- [Input data]

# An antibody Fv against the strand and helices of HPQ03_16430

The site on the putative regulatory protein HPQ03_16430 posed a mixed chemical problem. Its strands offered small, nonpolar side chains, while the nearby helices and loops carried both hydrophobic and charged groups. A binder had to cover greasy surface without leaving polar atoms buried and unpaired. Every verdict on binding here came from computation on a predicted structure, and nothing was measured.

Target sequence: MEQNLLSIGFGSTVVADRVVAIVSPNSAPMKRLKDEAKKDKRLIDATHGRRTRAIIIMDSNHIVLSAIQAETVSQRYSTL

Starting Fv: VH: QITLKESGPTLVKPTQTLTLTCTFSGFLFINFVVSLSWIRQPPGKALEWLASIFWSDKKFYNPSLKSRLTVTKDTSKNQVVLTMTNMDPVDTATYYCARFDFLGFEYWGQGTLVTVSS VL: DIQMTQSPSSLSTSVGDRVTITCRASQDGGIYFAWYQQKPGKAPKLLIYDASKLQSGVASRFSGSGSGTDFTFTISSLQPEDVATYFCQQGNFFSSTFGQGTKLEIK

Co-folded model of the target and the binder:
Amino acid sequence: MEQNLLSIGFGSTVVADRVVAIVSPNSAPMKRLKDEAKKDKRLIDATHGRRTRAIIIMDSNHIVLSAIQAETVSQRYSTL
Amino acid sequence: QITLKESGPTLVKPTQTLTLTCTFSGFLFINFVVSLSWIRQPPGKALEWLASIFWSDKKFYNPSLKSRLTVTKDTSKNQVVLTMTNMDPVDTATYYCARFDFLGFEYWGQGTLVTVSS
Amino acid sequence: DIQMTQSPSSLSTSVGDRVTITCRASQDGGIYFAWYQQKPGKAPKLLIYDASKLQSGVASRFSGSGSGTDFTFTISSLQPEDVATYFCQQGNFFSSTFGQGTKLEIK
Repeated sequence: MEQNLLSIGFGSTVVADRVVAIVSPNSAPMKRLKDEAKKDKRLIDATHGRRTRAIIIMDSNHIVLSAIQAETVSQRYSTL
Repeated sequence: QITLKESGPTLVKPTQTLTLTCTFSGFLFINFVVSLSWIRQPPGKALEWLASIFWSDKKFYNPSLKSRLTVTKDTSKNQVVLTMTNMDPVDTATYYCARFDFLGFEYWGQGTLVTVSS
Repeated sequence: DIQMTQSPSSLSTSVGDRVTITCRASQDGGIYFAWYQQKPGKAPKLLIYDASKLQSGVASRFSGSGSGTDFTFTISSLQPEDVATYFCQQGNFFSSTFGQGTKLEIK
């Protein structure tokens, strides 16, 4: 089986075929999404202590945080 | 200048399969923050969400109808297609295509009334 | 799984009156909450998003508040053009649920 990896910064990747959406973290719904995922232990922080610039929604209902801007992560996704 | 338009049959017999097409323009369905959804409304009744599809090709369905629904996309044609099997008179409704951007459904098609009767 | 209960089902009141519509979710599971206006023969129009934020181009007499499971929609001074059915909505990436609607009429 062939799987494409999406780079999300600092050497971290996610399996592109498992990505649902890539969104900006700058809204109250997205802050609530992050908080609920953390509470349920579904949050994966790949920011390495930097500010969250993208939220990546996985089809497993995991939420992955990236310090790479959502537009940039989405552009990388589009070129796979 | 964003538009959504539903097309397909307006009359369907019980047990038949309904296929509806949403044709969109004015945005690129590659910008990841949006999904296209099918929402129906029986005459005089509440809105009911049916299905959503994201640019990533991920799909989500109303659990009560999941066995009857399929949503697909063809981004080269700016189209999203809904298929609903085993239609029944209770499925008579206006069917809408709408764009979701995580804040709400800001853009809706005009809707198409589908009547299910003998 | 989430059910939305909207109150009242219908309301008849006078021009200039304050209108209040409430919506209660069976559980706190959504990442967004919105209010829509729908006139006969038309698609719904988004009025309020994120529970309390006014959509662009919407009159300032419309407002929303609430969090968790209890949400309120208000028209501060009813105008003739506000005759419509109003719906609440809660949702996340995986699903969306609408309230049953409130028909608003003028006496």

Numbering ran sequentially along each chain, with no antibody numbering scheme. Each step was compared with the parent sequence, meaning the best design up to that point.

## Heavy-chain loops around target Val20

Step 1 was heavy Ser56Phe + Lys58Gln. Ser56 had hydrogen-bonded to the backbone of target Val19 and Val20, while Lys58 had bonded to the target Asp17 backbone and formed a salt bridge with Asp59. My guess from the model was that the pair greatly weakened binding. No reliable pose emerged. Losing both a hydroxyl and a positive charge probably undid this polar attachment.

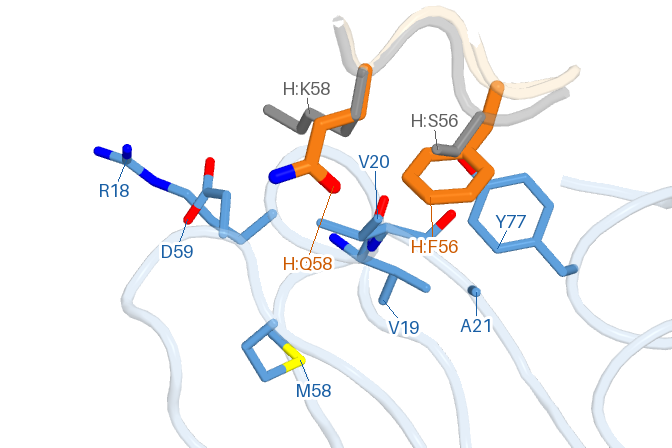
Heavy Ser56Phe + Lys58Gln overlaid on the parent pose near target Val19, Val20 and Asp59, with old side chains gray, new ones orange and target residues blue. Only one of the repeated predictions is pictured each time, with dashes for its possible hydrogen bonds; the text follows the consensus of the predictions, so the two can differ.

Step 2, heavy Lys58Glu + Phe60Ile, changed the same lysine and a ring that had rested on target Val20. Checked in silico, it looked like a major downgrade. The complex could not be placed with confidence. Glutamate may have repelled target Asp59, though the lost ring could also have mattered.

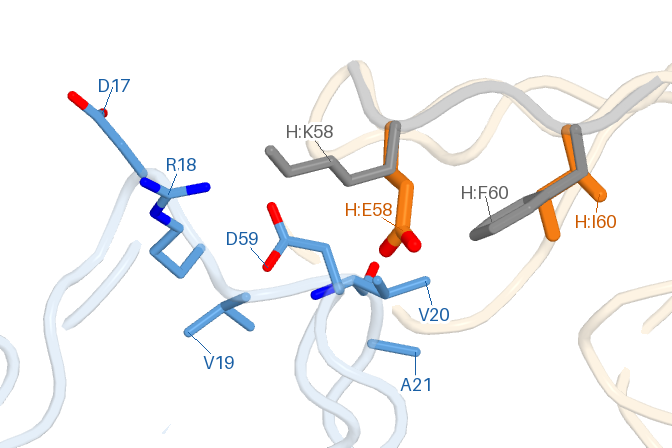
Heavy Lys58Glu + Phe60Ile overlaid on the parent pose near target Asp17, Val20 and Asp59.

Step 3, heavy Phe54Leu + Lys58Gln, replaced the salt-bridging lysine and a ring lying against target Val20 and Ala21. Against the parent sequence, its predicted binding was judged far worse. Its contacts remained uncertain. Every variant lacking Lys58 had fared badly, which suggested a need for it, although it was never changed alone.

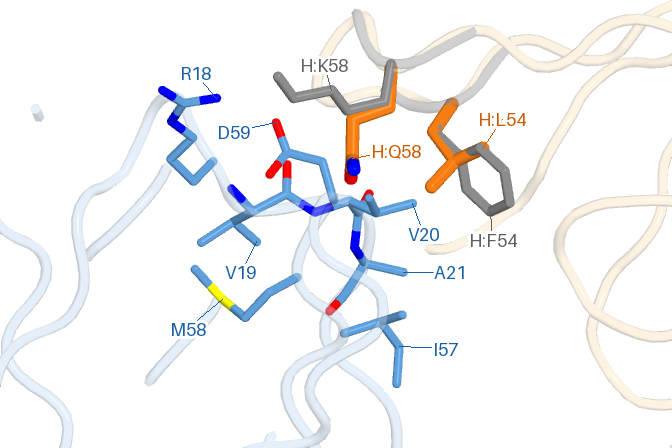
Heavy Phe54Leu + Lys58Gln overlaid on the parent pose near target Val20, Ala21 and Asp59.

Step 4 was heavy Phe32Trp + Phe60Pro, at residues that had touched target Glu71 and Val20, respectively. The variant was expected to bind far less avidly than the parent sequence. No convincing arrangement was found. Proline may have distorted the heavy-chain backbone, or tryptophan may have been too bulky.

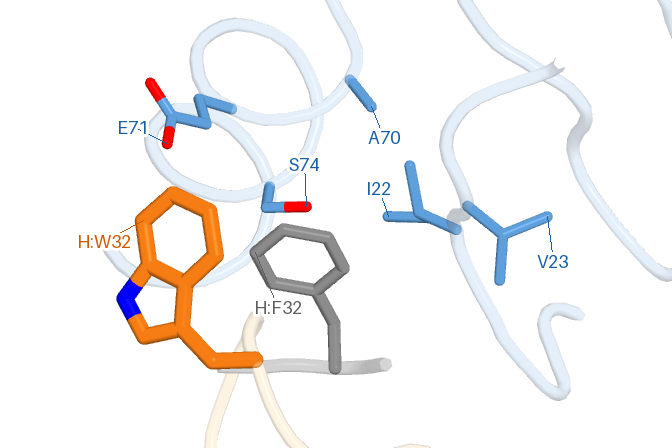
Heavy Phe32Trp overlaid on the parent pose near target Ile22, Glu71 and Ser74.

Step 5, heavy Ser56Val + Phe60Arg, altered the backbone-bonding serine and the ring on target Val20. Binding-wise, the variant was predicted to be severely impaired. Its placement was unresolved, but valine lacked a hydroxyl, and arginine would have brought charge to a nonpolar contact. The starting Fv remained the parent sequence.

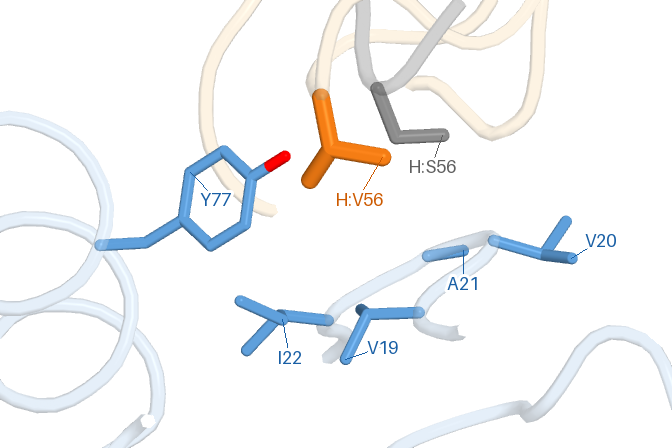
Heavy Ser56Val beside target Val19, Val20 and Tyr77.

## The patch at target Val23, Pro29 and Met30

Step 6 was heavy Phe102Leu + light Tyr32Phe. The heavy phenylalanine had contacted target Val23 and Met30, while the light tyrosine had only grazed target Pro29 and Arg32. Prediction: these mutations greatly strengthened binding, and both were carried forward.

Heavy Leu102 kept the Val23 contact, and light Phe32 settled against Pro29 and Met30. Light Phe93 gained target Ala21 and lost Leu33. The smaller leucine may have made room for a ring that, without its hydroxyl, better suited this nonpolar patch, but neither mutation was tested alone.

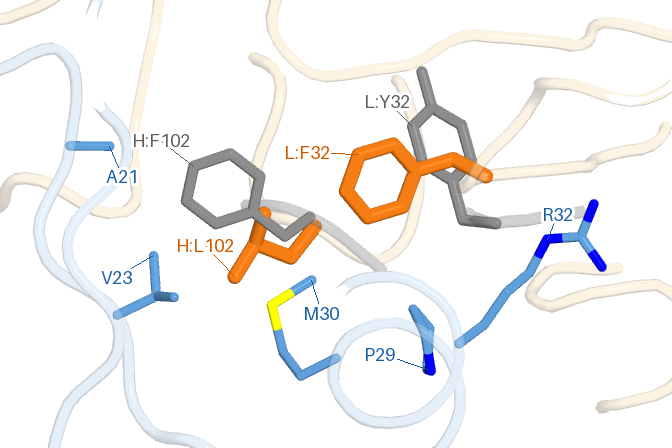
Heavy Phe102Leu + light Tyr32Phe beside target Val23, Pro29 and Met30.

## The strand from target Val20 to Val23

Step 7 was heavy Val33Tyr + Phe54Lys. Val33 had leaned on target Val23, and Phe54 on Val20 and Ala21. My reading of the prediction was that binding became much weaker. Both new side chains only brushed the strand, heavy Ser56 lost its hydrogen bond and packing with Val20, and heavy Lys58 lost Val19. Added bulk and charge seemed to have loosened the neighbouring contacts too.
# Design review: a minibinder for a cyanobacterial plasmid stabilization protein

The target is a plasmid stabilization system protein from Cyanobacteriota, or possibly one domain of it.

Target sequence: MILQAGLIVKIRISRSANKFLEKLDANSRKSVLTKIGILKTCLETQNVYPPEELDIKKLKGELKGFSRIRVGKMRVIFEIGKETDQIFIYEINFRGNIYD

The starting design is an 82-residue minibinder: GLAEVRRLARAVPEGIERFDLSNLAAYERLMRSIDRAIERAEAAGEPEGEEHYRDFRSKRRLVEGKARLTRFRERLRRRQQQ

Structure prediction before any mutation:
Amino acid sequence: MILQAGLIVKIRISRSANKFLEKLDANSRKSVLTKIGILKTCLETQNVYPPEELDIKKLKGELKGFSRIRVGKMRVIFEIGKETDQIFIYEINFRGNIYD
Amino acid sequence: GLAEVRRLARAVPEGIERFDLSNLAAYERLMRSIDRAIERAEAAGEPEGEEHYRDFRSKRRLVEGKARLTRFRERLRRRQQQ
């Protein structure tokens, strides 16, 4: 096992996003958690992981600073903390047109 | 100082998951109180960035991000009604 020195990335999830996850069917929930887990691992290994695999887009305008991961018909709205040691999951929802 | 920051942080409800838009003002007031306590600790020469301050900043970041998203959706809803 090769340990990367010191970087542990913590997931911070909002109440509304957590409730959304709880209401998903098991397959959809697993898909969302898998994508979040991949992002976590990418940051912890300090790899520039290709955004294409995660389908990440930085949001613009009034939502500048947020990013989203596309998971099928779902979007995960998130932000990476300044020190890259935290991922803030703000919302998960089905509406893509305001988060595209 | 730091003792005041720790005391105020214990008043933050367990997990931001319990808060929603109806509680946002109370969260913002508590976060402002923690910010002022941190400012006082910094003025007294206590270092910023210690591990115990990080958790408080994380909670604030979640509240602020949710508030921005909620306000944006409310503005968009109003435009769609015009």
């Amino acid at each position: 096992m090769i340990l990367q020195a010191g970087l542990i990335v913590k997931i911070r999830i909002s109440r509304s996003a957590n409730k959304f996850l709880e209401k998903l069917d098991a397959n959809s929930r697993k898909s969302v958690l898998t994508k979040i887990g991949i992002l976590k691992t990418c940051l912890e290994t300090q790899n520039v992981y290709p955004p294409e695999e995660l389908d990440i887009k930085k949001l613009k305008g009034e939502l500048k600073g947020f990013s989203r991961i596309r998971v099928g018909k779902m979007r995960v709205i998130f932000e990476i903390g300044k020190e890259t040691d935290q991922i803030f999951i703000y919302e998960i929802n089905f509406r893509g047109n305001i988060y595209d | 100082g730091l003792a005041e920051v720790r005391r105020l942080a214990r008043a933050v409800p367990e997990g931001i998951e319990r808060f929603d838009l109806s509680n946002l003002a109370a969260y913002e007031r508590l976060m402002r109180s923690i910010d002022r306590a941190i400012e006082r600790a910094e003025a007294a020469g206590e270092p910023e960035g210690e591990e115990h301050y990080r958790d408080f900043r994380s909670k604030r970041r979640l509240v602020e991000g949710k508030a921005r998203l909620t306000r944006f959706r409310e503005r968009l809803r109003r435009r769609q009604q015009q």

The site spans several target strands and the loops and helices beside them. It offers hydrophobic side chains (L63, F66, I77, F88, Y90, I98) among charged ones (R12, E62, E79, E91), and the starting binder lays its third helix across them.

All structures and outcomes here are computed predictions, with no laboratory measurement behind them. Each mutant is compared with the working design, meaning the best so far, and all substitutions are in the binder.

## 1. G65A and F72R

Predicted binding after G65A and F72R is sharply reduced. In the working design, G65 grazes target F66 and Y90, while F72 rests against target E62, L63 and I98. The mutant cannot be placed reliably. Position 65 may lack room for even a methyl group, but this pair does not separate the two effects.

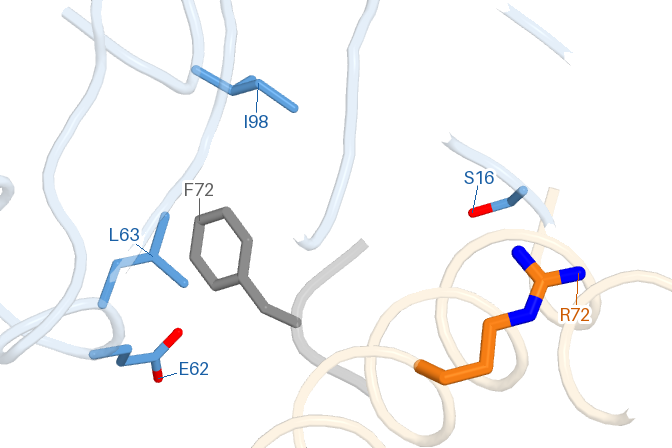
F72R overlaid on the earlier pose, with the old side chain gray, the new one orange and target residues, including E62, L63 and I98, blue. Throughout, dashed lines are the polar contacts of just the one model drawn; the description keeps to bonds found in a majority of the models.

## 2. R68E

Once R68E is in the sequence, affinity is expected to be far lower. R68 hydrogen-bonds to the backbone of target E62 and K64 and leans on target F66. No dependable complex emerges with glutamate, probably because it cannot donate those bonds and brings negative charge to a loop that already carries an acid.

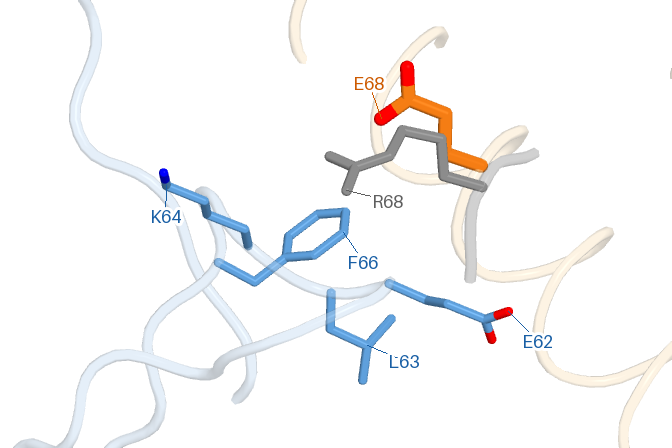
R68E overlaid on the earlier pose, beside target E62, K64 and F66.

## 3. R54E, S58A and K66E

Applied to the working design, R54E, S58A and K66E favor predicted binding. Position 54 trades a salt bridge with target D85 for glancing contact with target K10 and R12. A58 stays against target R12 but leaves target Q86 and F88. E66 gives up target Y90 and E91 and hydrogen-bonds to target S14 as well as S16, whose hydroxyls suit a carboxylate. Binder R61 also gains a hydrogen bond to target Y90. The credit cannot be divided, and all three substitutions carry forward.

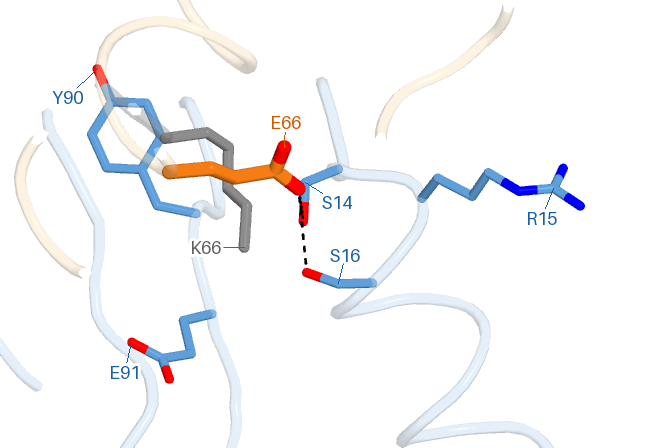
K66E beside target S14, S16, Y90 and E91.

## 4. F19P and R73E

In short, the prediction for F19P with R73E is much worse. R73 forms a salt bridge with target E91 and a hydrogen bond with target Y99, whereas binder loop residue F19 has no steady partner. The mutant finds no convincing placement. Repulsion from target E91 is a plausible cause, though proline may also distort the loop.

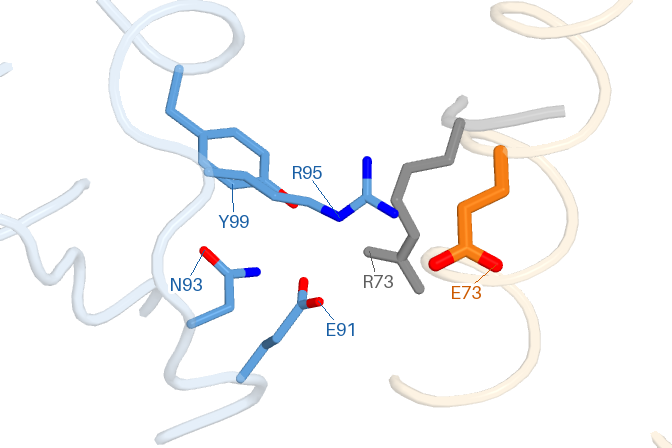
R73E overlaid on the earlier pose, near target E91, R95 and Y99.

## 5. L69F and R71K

- [What to produce] Across all the lines of the data, count those that include the word "best" and reply with that number only.

- [Response] 2